Il mio editoriale di oggi per il Corriere di Bologna-Corriere della Sera

La democrazia è fatta di partiti politici. Senza, semplicemente la democrazia non esisterebbe. Poiché rimanderebbe ad una società monista, e pertanto autoritaria. Le organizzazioni politiche garantiscono pluralità, differenziazione di interessi e partecipazione politica. Non è un caso se la Costituzione italiana serba loro un ruolo chiave quali associazioni che garantiscono ai cittadini di organizzarsi liberamente per “concorrere con metodo democratico a determinare la politica nazionale” (art. 49).

Le derive autoritarie, e persino totalitarie, si innescano infatti su un tessuto sociale di scarna partecipazione politica, di pochi partiti, deboli, non strutturati e all’interno dei quali il dibattito è privo di senso e di consenso, è cioè dirottato da pochi. La presenza di una molteplicità di partiti è il cuore stesso del pluralismo democratico purché tali organizzazioni non esauriscano la loro funzione nel momento elettorale, ma anzi diffondano pratiche inclusive, stimolino il confronto e se necessario il conflitto, ovviamente con mezzi pacifici. 

I partiti fanno paura alle dittature, che li temono perché diffondono anticorpi democratici. Le prime azioni dei satrapi di vario lignaggio sono proprio rivolte a ridurre la partecipazione democratica, rendere illegale la politica, a bandire i partiti e a tenerne qualcuno preventivamente addomesticato quale simulacro di libertà per false legittimazioni esterne. Il partito nazionale fascista era l’unico ammesso con Regio decreto del 1926 che prevedeva lo scioglimento di tutti gli altri, all’interno delle cosiddette leggi “fascistissime” che miravano a dare una svolta totalitaria al regime mussoliniano. 

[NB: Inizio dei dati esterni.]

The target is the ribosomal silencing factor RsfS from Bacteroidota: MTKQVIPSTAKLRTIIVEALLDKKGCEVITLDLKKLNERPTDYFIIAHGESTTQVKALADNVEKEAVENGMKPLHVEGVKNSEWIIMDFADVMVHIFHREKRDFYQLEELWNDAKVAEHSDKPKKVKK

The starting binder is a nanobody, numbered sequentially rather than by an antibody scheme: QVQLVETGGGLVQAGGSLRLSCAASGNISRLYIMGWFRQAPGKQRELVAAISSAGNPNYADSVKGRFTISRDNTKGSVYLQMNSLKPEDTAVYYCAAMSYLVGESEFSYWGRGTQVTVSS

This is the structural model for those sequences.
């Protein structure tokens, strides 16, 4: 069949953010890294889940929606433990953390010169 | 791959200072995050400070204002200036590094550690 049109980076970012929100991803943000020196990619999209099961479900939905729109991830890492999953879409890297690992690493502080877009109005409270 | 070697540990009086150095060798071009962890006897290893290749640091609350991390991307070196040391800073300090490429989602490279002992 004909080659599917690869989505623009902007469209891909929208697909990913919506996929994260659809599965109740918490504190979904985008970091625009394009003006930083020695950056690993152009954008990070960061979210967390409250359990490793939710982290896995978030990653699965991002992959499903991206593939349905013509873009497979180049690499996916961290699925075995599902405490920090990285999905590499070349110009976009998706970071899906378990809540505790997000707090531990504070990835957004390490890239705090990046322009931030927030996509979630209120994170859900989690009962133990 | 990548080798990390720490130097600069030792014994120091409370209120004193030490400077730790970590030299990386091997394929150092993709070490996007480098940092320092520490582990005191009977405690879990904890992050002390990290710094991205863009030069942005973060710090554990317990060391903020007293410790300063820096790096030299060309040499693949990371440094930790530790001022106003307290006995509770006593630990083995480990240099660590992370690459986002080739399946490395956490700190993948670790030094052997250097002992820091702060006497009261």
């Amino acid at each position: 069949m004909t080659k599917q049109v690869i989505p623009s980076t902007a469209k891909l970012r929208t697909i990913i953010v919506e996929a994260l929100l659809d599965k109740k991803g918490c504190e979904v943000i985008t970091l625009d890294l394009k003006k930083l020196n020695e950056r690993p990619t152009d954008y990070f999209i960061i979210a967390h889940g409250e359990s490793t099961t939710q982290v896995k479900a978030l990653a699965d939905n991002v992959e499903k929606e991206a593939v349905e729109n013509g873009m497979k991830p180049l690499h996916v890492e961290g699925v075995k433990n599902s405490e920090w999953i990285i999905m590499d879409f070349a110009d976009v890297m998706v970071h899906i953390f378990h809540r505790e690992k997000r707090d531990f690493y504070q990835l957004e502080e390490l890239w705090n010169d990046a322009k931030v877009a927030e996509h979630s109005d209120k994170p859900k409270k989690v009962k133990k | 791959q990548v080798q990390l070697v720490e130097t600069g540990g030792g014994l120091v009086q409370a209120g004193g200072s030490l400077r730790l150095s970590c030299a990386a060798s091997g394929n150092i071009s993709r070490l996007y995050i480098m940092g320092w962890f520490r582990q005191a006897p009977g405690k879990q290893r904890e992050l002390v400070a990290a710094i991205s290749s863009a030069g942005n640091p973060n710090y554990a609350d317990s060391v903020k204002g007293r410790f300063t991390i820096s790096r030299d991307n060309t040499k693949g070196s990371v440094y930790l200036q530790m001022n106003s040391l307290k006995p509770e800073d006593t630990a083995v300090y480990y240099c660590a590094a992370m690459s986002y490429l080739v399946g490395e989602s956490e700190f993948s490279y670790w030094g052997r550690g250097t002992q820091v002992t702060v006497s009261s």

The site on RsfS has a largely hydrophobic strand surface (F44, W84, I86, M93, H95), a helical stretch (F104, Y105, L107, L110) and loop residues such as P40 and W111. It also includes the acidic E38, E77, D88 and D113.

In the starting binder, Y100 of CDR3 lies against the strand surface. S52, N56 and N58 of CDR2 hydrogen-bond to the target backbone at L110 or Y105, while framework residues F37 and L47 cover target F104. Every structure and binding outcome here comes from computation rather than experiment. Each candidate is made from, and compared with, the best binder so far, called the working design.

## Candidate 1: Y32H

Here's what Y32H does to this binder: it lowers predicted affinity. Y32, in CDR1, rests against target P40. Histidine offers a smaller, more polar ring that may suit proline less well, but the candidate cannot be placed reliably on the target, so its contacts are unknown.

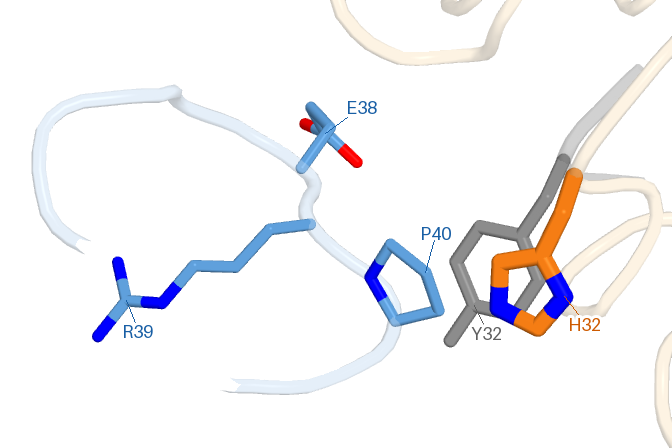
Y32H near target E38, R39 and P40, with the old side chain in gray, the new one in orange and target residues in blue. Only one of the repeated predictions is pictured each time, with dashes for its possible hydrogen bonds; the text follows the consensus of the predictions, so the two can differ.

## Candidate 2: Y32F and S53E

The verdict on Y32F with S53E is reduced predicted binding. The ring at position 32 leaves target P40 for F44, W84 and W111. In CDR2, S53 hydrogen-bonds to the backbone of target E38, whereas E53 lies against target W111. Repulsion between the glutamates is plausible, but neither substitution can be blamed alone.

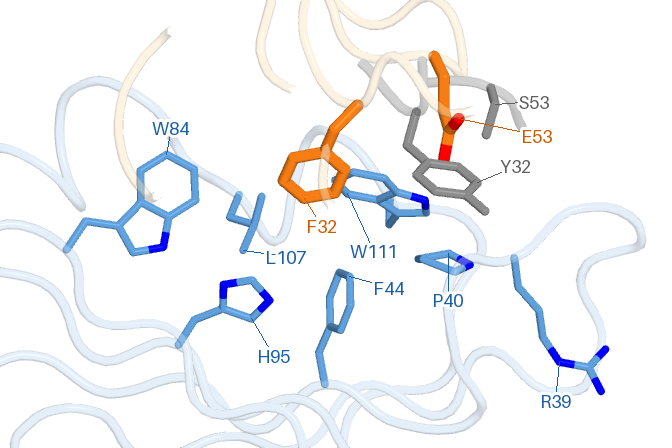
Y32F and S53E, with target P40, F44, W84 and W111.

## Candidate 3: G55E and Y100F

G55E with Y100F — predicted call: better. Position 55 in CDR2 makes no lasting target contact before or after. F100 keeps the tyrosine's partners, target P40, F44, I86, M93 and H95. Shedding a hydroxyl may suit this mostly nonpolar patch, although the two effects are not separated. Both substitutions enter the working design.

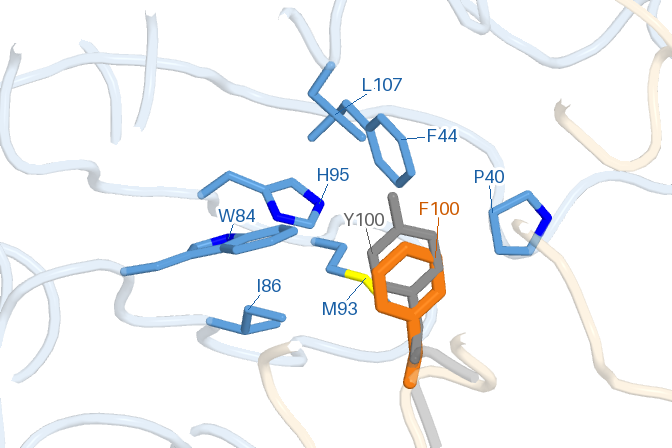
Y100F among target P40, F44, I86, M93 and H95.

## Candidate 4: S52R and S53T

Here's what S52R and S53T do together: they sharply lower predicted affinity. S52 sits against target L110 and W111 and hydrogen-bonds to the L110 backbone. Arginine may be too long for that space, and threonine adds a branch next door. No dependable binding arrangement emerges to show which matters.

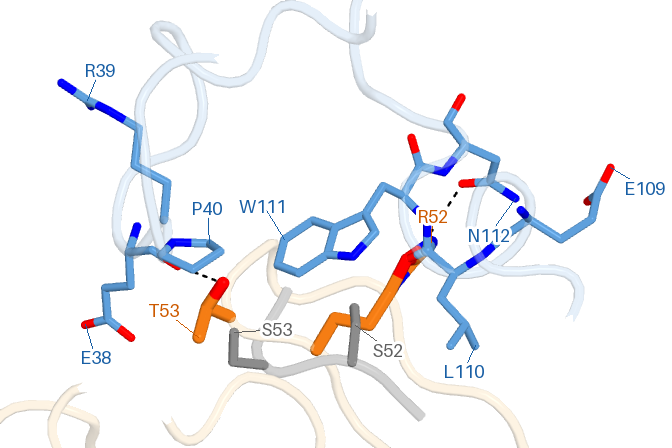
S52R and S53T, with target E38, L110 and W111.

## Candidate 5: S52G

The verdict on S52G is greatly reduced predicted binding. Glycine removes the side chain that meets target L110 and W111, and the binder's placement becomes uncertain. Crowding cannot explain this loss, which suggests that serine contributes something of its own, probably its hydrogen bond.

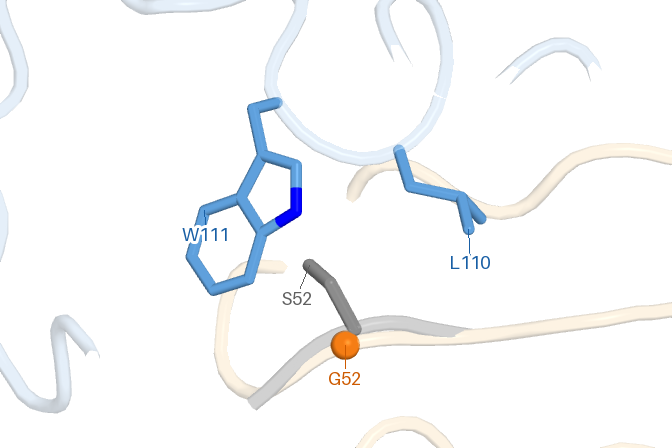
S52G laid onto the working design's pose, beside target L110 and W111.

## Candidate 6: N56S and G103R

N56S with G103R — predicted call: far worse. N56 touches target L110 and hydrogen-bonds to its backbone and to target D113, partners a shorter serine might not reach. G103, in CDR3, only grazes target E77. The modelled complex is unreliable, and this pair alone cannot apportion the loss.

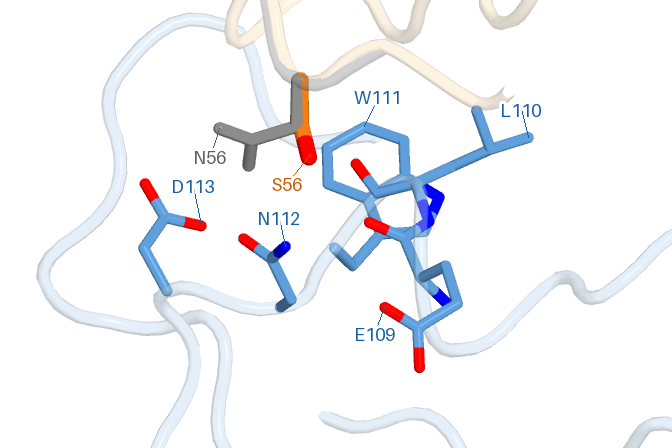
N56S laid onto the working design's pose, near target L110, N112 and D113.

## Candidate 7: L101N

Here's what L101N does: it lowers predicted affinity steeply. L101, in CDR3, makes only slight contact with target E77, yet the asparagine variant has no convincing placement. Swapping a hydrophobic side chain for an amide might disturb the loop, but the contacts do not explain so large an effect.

L’Italia ha vissuto una stagione di grandi partiti di massa, con solide ideologie, riferimenti e ancoraggi sociali. I partiti “chiesa”, quelli che si prendevano cura dei loro aderenti “dalla culla alla tomba”, non esistono più da circa trent’anni. Per varie, concomitanti, ragioni, nazionali e internazionali, i partiti politici sono stati investiti da cambiamenti profondi, come inevitabile essendo essi stessi parte della società mutata in tutti i settori. Dall’economia, ai rapporti sociali, dalla comunicazione, alla cultura. La sfiducia nei loro confronti è cresciuta enormemente, al pari di quella nelle istituzioni. Il che non è un bene, è un pessimo segnale che lampeggia ininterrottamente da tre decadi almeno e che molti eventi esiziali ha generato, dal populismo, all’estrema destra, alla perdita di senso e all’individualismo. Disistima, disapprovazione, scetticismo e diffidenza spesso fondati, ma in molti casi anche ingenerosi. Esistono, infatti, ancora migliaia di attivisti, militanti genuinamente motivati, che svolgono lavoro gratuito per le rispettive organizzazioni, in ambito elettorale, sociale e politico. Sebbene forse non proprio alla moda, iscriversi a un partito è una scelta veramente necessaria in questa fase storica. Proprio perché meno legittimi, aderire a un partito è una mossa dirompente, controcorrente e necessaria a invertire la rotta.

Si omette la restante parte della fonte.